A Senate bill to create a multibillion-dollar trust fund for people suffering from asbestos-related diseases failed in a test vote Thursday, but Senate leaders hope that discussions with a mediator could revive the legislation later this year.
Republicans were not able to muster enough support in the Senate to force Democrats to consider a plan to give businesses immunity from asbestos lawsuits in exchange for a $124 billion trust fund to speed money to sick people.
Sixty votes were needed to force a debate, but the vote was 50-47. Senators left open the possibility of reviving the legislation, however. “It certainly doesn’t mean this legislation is dead for all time,” said Sen. Tom Carper, D-Del.
“At least everybody is going to know where everybody stands,” said Sen. Orrin Hatch, R-Utah. “Does this mean we’re going to quit negotiating? No.”
Mediator meeting next week
The Senate’s Majority Leader, Bill Frist, R-Tenn., and Minority Leader, Tom Daschle, D-S.D., will meet next week with a mediator in hopes of coming to some kind of agreement.
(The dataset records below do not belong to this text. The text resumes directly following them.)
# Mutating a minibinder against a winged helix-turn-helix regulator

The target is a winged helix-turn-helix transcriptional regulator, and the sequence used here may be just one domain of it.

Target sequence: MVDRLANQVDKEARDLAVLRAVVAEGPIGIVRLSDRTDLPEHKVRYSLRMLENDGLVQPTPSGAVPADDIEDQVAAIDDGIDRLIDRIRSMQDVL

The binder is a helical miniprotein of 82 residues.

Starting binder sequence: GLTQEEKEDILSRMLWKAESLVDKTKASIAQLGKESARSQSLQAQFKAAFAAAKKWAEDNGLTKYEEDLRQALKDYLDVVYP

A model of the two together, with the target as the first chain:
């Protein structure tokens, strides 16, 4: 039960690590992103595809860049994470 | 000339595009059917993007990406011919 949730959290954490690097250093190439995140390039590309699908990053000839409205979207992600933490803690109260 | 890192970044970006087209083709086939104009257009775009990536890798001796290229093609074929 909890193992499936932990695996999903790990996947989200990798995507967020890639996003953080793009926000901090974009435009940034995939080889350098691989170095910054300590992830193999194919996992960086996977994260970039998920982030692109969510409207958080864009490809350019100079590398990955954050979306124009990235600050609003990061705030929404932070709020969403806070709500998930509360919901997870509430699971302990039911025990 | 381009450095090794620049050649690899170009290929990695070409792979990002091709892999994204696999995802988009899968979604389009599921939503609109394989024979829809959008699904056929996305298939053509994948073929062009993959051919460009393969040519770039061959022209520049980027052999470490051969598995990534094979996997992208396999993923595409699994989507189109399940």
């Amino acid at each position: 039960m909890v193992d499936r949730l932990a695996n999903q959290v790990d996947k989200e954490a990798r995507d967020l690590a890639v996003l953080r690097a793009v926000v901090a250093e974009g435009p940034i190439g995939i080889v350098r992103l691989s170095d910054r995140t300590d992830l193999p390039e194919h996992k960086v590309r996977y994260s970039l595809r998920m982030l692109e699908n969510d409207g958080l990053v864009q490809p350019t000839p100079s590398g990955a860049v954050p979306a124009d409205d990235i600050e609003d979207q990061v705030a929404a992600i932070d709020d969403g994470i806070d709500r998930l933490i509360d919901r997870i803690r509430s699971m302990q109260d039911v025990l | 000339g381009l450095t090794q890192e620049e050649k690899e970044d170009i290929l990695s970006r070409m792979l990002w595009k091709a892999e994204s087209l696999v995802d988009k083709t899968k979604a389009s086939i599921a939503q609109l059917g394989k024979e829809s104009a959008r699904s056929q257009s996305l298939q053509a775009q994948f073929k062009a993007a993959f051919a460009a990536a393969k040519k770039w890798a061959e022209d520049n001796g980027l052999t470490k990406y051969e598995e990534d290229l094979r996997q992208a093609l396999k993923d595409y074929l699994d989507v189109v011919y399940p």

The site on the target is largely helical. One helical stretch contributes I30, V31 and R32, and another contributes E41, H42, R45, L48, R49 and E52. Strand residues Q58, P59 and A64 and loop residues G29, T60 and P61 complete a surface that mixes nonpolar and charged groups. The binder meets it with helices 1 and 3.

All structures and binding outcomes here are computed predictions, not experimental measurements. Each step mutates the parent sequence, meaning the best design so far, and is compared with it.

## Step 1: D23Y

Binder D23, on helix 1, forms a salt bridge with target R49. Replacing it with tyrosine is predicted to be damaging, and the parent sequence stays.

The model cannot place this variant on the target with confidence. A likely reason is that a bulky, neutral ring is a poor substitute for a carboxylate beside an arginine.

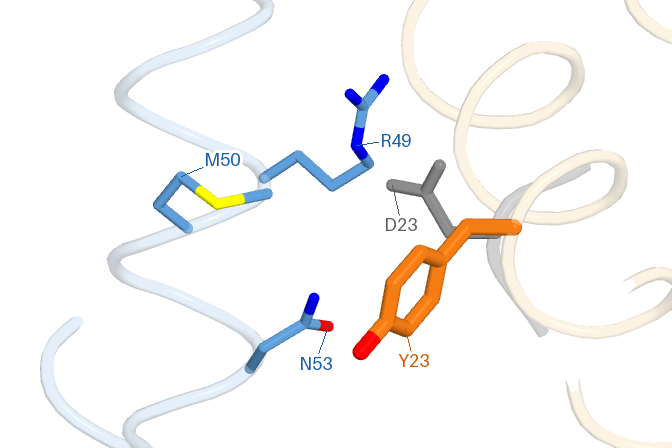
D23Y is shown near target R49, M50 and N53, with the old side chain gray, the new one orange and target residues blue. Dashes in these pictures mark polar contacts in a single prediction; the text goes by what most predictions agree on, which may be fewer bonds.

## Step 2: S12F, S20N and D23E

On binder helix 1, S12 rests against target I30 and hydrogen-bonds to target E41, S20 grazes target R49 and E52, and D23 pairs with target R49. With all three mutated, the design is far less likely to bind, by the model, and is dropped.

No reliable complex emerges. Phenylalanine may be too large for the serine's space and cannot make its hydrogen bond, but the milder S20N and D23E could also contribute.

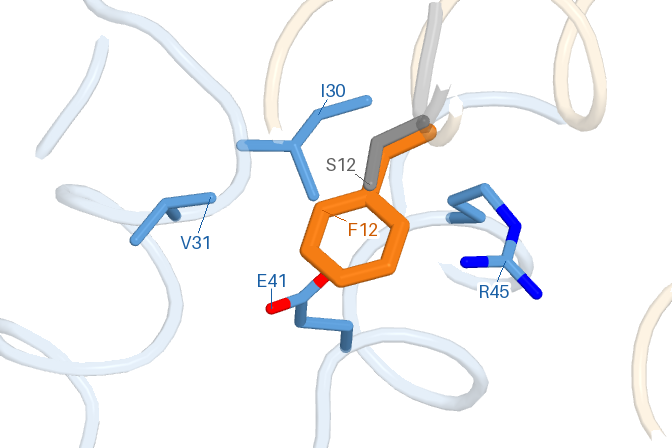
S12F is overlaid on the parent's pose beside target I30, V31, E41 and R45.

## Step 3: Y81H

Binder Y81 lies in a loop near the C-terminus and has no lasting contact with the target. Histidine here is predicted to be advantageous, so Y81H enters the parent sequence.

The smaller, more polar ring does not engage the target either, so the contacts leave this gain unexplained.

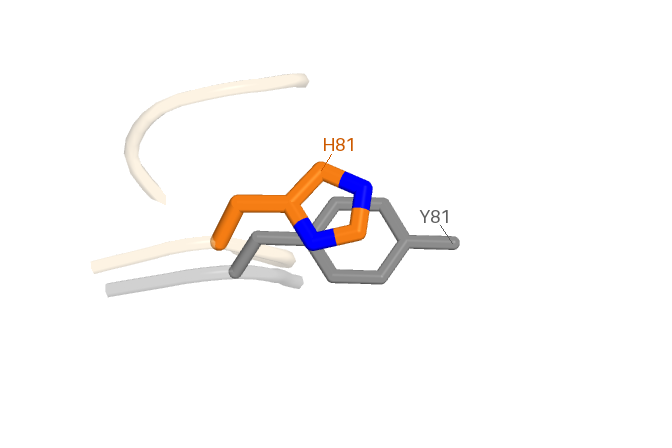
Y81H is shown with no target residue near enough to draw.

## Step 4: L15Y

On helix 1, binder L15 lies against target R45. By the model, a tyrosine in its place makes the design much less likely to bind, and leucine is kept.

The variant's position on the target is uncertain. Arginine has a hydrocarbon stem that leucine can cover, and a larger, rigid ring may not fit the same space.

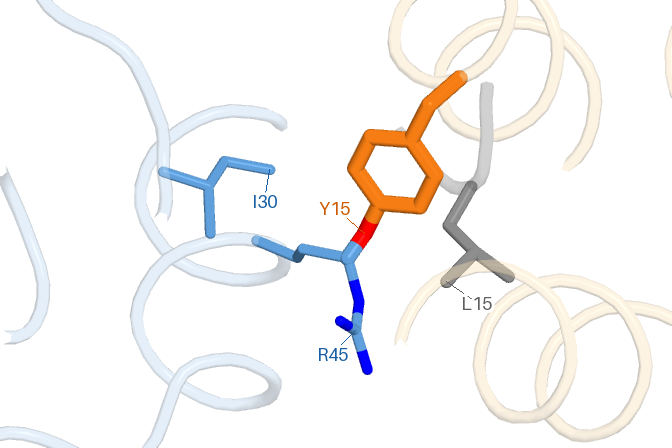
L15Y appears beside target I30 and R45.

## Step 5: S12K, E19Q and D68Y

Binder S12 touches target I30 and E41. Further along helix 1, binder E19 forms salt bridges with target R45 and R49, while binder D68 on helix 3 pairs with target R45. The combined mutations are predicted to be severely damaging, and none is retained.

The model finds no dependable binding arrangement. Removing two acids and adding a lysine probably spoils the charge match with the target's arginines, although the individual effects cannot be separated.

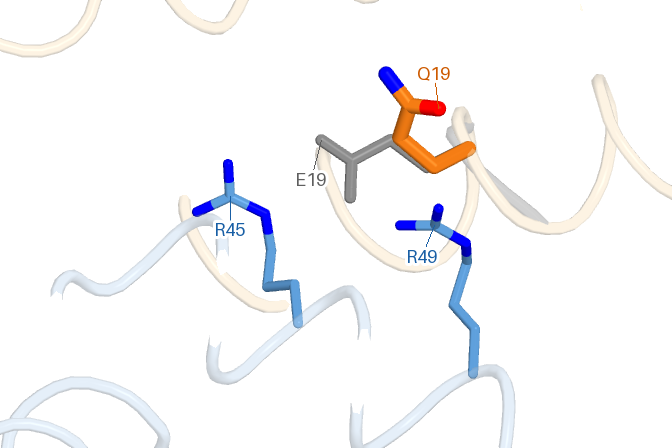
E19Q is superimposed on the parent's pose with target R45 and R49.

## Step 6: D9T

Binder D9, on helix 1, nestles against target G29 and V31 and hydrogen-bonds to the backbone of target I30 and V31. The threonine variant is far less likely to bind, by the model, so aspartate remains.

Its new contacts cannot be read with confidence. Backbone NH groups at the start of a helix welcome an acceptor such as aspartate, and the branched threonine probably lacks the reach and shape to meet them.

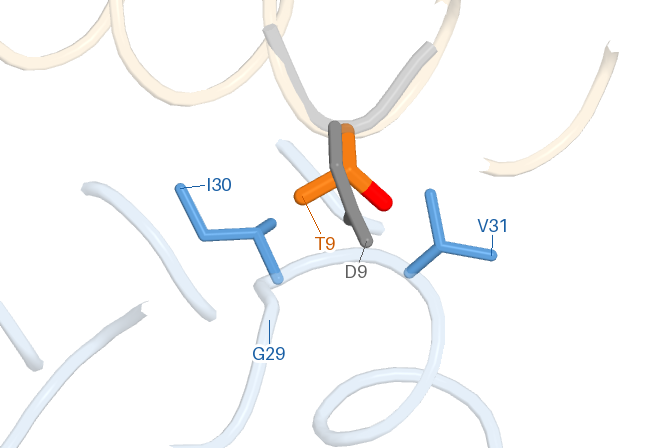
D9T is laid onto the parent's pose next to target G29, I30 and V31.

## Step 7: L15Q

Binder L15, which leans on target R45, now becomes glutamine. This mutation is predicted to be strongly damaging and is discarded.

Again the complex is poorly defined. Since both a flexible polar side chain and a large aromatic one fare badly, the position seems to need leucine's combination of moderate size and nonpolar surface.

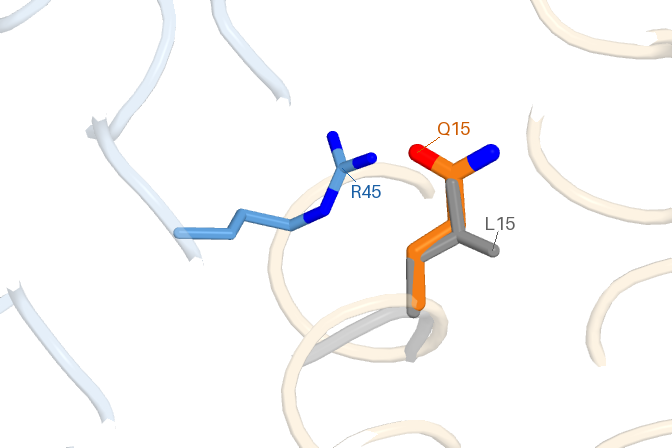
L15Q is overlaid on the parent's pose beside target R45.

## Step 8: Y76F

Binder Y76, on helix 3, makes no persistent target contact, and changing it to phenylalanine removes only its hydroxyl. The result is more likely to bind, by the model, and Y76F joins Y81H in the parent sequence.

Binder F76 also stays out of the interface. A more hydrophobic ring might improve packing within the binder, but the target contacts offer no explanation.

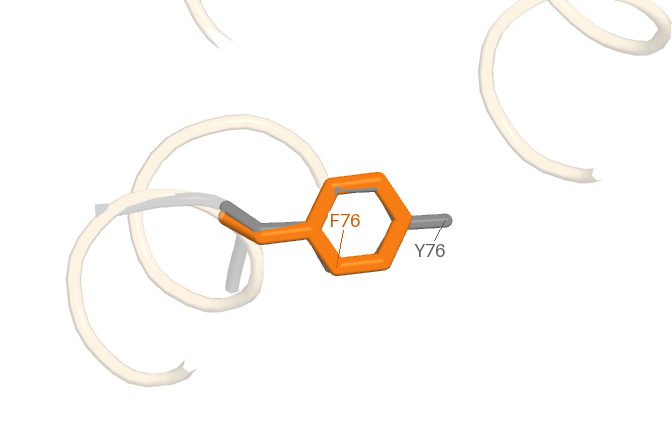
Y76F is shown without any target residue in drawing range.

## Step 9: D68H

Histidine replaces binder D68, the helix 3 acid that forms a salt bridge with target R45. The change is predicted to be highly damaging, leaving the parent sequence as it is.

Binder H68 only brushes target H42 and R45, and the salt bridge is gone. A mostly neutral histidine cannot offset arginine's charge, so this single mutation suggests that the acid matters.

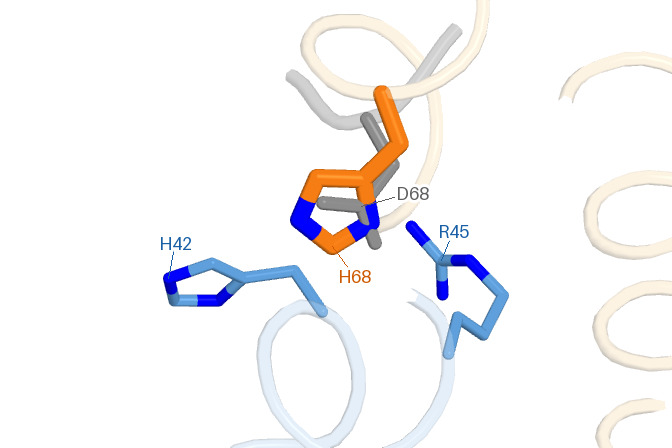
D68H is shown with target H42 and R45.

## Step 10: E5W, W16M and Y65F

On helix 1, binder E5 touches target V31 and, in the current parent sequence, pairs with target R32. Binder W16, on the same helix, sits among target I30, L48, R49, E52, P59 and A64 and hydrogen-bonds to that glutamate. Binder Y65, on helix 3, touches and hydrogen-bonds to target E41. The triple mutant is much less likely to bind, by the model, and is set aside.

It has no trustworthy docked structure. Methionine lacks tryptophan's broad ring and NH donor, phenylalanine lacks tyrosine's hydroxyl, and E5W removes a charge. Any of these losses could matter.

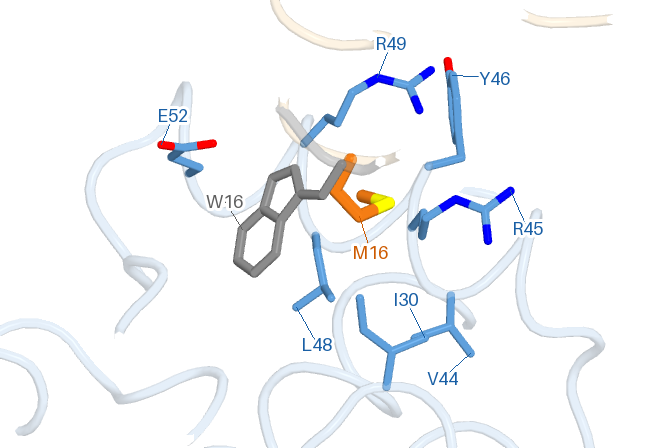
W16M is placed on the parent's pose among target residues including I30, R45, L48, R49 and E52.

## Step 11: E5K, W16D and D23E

While the mediation with Federal Appeals Judge Edward Becker — who has been working with Sen. Arlen Specter, R-Pa., since 2003 trying to come up with compromise legislation — won’t be binding, Daschle said if Republicans and Democrats sit down at the same table a solution might be reached.
“As you know, I firmly believe that an inclusive approach holds the best promise for moving toward a consensus solution of this very contentious and consequential issue,” he said in a letter to Frist. “I am gratified that Judge Becker seconded that view, and I am pleased that you have now agreed to this approach.”
Democrats have been complaining that Republicans are trying to rush a bill through to satisfy the business and insurance lobbies, which have made ending asbestos lawsuits one of their top priorities.
Debate of who funds how much
Under the bill promoted by Frist and Hatch, the Judiciary Committee chairman, the government would set up a trust fund that could climb to as much as $124 billion. The fund, financed by businesses and insurance companies, would speed money to people with asbestos-related diseases.
Democrats argue that businesses wouldn’t be putting enough into the fund in exchange for permanent immunity from lawsuits.
“The bill before us does not reflect what is necessary to compensate the enormous number of workers who suffer from asbestos-induced disease, it reflects only what the companies who made them sick are willing to pay,” said Sen. Edward Kennedy, D-Mass.
Republicans say Democrats won’t let any bill pass because trial lawyers don’t want to lose the money they make off of asbestos legislation. “They are simply trying to stop this good bill at all costs,” Hatch said.
The Congressional Budget Office has said the bill could increase the federal deficit by $13 billion over the next decade, an estimate that could affect the vote of some of the Senate’s fiscal conservatives.
It would take 60 votes to force a debate in the Senate, which has 51 Republicans, 48 Democrats and one independent senator, Jim Jeffords of Vermont.